Il est urgent d’intensifier l’action
Lors de la Soixante-quinzième Assemblée mondiale de la santé, les pays ont approuvé le « Plan d’accélération de l’OMS pour stopper l’obésité » et, en 2023, l’Organisation a lancé le « Cadre de prestation de services de prévention et de prise en charge de l’obésité », un cadre intégré de prestation des services de santé visant à aider les pays à élargir l’accès aux services de soins de l’obésité. Ce dernier met en avant l’importance d’intégrer la prévention et le traitement de l’obésité dans l’ensemble du système de santé (des soins primaires et de proximité aux services spécialisés), et d’adopter une approche des soins chroniques fondée sur le parcours de vie.

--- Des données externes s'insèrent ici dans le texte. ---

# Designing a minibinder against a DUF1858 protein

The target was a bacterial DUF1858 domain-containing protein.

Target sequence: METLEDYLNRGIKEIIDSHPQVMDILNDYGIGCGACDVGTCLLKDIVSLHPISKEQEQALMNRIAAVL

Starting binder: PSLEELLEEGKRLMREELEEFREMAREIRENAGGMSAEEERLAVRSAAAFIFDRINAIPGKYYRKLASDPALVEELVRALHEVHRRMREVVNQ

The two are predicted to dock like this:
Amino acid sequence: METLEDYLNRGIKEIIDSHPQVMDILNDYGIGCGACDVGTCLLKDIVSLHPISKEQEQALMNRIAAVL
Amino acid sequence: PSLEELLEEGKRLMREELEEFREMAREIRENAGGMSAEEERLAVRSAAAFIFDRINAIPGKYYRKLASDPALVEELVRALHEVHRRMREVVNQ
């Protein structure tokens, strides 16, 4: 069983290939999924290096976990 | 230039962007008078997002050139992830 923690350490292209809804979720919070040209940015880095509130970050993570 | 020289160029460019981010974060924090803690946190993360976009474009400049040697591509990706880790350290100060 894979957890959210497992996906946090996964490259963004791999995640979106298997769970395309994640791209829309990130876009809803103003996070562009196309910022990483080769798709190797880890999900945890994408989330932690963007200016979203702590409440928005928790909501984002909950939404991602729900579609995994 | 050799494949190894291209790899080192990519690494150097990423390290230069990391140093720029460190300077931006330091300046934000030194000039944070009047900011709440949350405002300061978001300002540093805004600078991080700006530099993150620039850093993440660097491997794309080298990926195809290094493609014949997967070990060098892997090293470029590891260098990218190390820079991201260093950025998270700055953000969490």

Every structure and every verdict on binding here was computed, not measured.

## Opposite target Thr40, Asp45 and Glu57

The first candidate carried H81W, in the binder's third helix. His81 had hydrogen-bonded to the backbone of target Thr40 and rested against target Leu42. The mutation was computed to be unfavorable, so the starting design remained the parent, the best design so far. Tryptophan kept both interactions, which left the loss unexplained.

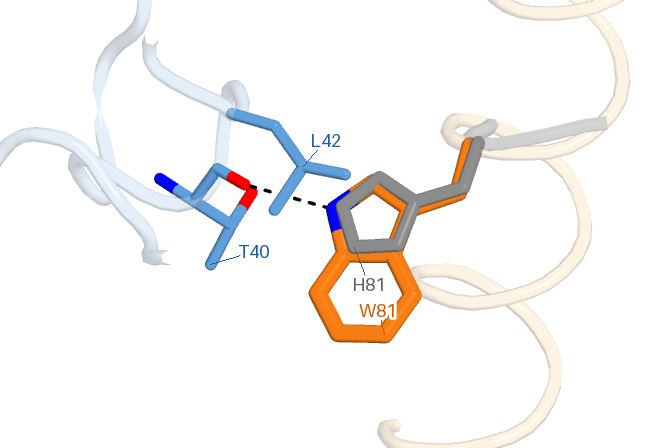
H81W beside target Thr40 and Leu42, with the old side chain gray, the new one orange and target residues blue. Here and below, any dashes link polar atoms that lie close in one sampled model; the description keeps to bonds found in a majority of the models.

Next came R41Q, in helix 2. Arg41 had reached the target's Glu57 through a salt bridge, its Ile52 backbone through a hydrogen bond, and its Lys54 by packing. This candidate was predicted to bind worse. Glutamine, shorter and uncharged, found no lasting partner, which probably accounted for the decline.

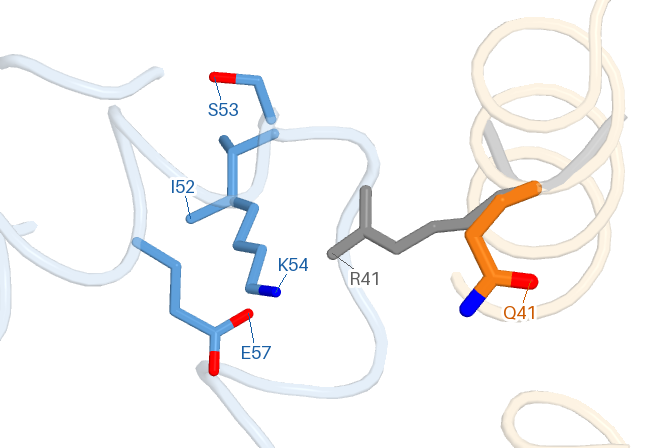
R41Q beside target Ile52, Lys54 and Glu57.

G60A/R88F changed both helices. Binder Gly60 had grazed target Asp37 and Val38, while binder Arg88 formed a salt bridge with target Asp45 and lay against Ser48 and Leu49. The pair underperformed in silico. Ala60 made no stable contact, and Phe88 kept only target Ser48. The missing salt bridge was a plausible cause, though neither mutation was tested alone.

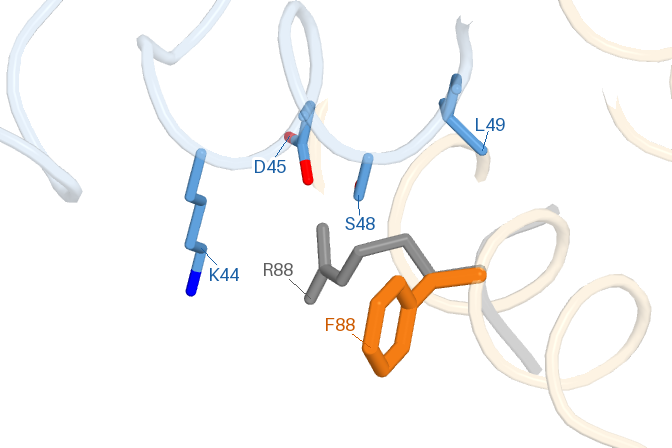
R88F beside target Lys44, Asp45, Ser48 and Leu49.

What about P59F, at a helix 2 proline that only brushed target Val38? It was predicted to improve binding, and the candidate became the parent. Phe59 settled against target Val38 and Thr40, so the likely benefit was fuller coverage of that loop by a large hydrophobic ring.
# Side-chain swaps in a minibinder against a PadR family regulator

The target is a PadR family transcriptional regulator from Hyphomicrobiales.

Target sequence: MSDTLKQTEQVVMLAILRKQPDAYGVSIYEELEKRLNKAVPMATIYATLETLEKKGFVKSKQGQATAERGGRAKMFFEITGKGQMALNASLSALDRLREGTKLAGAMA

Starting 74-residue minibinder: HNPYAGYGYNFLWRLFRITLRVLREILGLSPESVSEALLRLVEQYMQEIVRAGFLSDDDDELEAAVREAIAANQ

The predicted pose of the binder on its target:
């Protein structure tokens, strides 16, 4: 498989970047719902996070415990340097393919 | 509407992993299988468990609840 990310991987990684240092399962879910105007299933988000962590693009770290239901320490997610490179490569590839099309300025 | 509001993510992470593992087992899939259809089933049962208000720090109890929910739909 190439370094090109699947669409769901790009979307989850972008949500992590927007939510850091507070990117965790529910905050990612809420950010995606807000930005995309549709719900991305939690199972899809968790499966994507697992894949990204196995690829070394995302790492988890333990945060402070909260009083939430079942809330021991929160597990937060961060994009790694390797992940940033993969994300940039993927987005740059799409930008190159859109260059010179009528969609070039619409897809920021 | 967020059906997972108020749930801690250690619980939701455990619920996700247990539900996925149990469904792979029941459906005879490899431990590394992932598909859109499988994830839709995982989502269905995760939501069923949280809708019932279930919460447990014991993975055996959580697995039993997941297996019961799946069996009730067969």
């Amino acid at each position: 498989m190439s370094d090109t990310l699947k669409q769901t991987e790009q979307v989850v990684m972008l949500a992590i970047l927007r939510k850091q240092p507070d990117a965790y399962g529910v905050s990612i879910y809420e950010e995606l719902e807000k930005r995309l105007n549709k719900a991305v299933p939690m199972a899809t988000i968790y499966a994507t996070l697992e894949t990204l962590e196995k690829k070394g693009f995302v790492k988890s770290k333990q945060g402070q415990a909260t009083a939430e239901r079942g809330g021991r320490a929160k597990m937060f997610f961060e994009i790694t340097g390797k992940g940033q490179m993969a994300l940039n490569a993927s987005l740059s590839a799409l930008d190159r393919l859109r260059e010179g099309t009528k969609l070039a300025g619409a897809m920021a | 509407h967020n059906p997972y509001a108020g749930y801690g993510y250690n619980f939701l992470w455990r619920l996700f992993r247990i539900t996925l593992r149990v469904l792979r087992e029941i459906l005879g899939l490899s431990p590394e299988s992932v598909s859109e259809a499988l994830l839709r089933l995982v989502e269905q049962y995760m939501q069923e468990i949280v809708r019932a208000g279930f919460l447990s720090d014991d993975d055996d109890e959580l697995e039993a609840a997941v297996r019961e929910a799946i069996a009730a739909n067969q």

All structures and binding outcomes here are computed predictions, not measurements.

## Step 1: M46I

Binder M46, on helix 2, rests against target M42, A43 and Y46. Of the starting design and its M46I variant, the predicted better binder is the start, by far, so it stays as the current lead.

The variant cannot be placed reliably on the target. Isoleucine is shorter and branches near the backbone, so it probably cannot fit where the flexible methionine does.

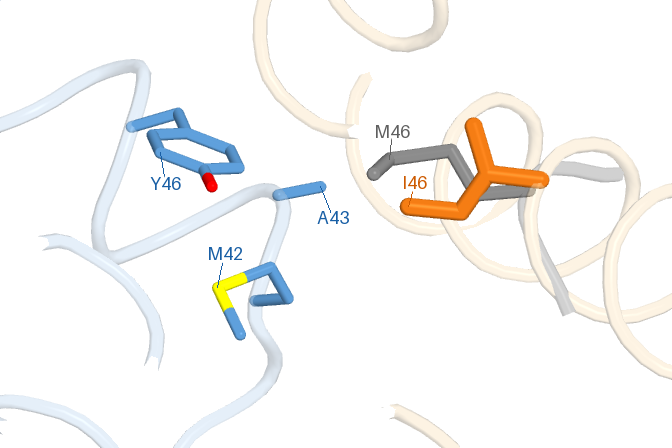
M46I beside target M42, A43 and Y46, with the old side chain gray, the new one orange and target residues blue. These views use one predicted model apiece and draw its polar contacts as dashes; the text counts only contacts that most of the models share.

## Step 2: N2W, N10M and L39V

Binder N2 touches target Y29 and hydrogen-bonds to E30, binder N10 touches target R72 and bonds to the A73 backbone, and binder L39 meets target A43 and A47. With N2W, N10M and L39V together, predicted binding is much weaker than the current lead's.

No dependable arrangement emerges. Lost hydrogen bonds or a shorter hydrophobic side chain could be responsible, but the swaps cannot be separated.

La plateforme de démonstration sur l’obésité en Irlande a montré comment un modèle national de soins peut organiser des solutions pratiques et évolutives (coordination d’équipes pluridisciplinaires, renforcement des effectifs et optimisation des traitements) dans le cadre du système de santé existant. On a pu conclure que des soins efficaces contre l’obésité peuvent être dispensés à tous les niveaux de soins lorsqu’ils bénéficient d’un engagement politique, d’une gouvernance solide et d’une collaboration intersectorielle.
Le traitement de l’obésité est très complexe et coûteux au niveau sociétal. La plateforme de démonstration sur l’obésité en Irlande a mis en évidence l’importance d’accorder une attention continue à l’apport de changements significatifs à l’environnement obésogène, c’est-à-dire aux environnements qui favorisent la prise de poids et empêchent la perte de poids. Parmi les principaux facteurs, citons entre autres l’accès facile à des aliments nocifs pour la santé, la promotion d’un mode de vie sédentaire et les pratiques de marketing néfastes.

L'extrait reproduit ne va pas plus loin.